Data for this exercise
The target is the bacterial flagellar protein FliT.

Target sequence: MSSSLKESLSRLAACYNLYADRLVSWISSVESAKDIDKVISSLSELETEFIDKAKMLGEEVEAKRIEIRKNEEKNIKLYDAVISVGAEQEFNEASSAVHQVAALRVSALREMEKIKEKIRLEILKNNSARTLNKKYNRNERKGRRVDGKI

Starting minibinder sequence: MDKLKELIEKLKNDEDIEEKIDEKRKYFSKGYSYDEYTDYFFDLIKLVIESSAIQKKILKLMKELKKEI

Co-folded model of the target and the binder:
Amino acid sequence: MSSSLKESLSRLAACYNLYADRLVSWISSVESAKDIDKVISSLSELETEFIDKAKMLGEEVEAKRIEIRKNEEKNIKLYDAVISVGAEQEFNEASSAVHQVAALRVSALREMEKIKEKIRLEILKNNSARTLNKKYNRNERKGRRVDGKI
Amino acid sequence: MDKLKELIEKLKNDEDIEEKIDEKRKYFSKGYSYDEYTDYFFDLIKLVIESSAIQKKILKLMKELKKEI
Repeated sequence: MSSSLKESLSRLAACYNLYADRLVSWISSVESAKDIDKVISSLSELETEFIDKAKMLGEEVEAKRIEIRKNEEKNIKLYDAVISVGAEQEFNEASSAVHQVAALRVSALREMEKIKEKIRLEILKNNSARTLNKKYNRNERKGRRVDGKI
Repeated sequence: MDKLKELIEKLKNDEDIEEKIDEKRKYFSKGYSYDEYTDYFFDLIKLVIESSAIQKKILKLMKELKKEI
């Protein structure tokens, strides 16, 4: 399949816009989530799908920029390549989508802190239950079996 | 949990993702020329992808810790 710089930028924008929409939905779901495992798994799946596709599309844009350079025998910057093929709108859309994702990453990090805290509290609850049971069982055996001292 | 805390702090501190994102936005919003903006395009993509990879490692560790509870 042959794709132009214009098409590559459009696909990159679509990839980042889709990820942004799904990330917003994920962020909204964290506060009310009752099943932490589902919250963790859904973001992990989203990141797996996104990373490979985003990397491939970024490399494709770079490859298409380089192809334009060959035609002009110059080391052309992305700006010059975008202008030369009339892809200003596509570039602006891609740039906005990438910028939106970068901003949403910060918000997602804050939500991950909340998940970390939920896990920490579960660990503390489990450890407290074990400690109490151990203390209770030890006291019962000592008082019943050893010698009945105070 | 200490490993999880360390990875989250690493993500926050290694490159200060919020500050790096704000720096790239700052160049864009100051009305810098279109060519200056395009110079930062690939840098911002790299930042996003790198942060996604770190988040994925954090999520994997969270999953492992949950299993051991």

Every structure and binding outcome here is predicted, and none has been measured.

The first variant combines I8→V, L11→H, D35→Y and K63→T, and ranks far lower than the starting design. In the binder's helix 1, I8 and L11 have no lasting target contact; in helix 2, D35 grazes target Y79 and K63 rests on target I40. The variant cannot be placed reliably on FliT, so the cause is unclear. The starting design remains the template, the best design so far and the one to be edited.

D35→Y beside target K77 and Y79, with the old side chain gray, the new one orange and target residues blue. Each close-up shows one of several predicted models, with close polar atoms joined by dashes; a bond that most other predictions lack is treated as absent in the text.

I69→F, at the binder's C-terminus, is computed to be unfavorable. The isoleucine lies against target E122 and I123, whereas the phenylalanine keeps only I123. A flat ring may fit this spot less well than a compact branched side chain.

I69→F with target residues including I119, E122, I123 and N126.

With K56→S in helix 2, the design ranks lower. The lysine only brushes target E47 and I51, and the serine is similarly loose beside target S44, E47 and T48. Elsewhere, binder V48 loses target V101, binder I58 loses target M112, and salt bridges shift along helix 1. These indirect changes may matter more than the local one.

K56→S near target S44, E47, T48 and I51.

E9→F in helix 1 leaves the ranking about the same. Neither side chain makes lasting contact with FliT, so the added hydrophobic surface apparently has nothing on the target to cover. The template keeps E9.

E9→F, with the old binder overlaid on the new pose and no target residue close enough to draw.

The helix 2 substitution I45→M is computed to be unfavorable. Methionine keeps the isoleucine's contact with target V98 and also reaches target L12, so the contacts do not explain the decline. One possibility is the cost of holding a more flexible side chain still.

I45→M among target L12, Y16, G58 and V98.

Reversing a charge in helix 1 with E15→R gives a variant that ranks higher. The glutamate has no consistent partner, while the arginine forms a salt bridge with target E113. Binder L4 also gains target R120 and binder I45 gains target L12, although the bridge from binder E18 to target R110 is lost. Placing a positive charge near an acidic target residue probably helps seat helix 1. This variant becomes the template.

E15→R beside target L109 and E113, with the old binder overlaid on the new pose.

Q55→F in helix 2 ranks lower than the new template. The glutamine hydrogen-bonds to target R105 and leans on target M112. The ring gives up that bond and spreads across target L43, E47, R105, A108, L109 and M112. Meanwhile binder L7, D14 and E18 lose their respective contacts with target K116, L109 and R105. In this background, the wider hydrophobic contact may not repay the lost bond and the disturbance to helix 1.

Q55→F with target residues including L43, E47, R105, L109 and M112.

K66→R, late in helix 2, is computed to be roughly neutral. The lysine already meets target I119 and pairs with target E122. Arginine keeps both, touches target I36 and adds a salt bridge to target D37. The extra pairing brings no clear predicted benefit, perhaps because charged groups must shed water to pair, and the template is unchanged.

Exercise instructions
Reproduce exactly the stretch of the material above that starts at the line with "The helix 2" and ends at the line with "I45→M among target L12, Y16, G58 and V98.", both included, and nothing else.

Reply to the task
The helix 2 substitution I45→M is computed to be unfavorable. Methionine keeps the isoleucine's contact with target V98 and also reaches target L12, so the contacts do not explain the decline. One possibility is the cost of holding a more flexible side chain still.

I45→M among target L12, Y16, G58 and V98.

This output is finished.